At this point, you have experimentally explored three gas laws.

**Boyle's Law**

For a constant amount of gas at a constant temperature, the product of the pressure and volume of the gas is a constant.

*P V * = *constant*_{BL}
**Charles's Law**

For a constant amount of gas at a constant pressure, the volume of the gas is directly proportional to the absolute temperature.

*V * = *constant*_{CL} T
**Avogadro's Law**

At a given temperature and pressure, equal volumes of gas contain equal numbers of moles.

*V * = *constant*_{AL} n
In each of these laws, the identity of the gas is unimportant.

Intuitively, one expects that each of these laws is a special case of a more general law.
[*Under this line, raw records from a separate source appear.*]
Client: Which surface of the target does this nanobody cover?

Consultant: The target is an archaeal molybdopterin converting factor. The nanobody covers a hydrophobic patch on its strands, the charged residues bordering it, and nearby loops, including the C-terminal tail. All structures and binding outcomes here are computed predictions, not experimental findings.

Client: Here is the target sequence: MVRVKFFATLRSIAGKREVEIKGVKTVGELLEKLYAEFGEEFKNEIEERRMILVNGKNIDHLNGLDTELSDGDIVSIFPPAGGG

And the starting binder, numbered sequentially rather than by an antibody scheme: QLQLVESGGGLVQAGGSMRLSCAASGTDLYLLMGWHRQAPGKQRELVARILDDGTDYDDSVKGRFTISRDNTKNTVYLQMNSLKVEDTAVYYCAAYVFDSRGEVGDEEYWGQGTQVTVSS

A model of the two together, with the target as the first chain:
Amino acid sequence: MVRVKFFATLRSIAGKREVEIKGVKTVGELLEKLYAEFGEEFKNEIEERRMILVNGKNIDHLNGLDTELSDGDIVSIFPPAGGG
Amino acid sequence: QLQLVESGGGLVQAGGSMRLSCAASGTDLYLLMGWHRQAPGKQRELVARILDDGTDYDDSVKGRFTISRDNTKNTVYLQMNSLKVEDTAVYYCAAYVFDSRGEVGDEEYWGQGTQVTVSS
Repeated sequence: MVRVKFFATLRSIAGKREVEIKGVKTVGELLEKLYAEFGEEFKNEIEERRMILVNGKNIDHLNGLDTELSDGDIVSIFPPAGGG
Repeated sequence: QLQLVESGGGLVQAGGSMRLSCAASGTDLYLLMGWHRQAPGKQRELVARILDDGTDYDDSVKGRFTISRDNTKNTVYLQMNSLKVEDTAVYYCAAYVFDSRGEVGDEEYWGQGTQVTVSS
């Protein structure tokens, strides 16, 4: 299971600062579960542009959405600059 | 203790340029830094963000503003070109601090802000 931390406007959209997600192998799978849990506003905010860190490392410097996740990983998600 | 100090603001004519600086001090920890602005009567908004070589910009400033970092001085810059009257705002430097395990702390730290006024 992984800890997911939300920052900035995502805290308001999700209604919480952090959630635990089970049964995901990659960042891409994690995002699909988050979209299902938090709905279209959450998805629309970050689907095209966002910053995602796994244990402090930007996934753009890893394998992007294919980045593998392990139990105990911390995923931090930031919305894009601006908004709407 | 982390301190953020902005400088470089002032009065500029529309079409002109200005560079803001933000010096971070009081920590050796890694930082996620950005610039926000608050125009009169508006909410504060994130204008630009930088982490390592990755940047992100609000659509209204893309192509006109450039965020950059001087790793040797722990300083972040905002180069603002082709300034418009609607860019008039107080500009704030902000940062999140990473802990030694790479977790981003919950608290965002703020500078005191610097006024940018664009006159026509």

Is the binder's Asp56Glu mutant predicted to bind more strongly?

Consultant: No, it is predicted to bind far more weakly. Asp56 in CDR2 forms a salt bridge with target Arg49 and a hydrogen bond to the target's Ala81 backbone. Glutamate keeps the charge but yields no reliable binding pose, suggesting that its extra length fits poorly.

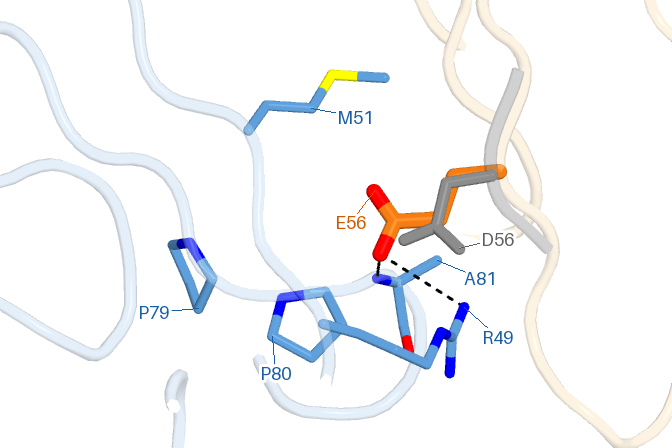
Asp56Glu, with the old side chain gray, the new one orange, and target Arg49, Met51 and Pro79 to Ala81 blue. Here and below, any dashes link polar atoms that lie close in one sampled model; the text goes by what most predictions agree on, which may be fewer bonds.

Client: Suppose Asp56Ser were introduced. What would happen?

That general law is called the Ideal Gas Law.

*P V * = * n R T*

The constant *R* is called the **gas constant**, and its physical significance will be explored in subsequent experiments.

### Experiment

**Objectives**

- Verify the applicability of the ideal gas law.
- Determine the value of the gas constant.

The molar concentration, *C*, of a gas is defined to be *C* = *n/V*. Using this definition, the ideal gas law can be rewritten as

* P * = *R T C*

In effect, the pressure of the gas should be directly proportional to both the molar concentration and the temperature.

In the previous experiment, you saw how the molar concentration of a gas can be measured experimentally. This same technique is employed in this experiment to measure the molar concentration of nitrogen at various pressures and temperatures.

To perform the experiment:

- Select a temperature
- Add nitrogen gas to the bulb
- Measure the pressure and mass of the gas
- Calculate the molar concentration of the gas
- Plot the pressure vs the molar concentration on the graph
- Repeat Steps 2-5 at least five times, so that the graph contains at least five points
- Examine the plot to determine if the ideal gas law is obeyed
- Use the slope of the plot to determine the gas constant in units of L atm mole
^{-1} K^{-1}
- Repeat the entire experiment at a different temperature. Do you obtain the same value for the gas constant?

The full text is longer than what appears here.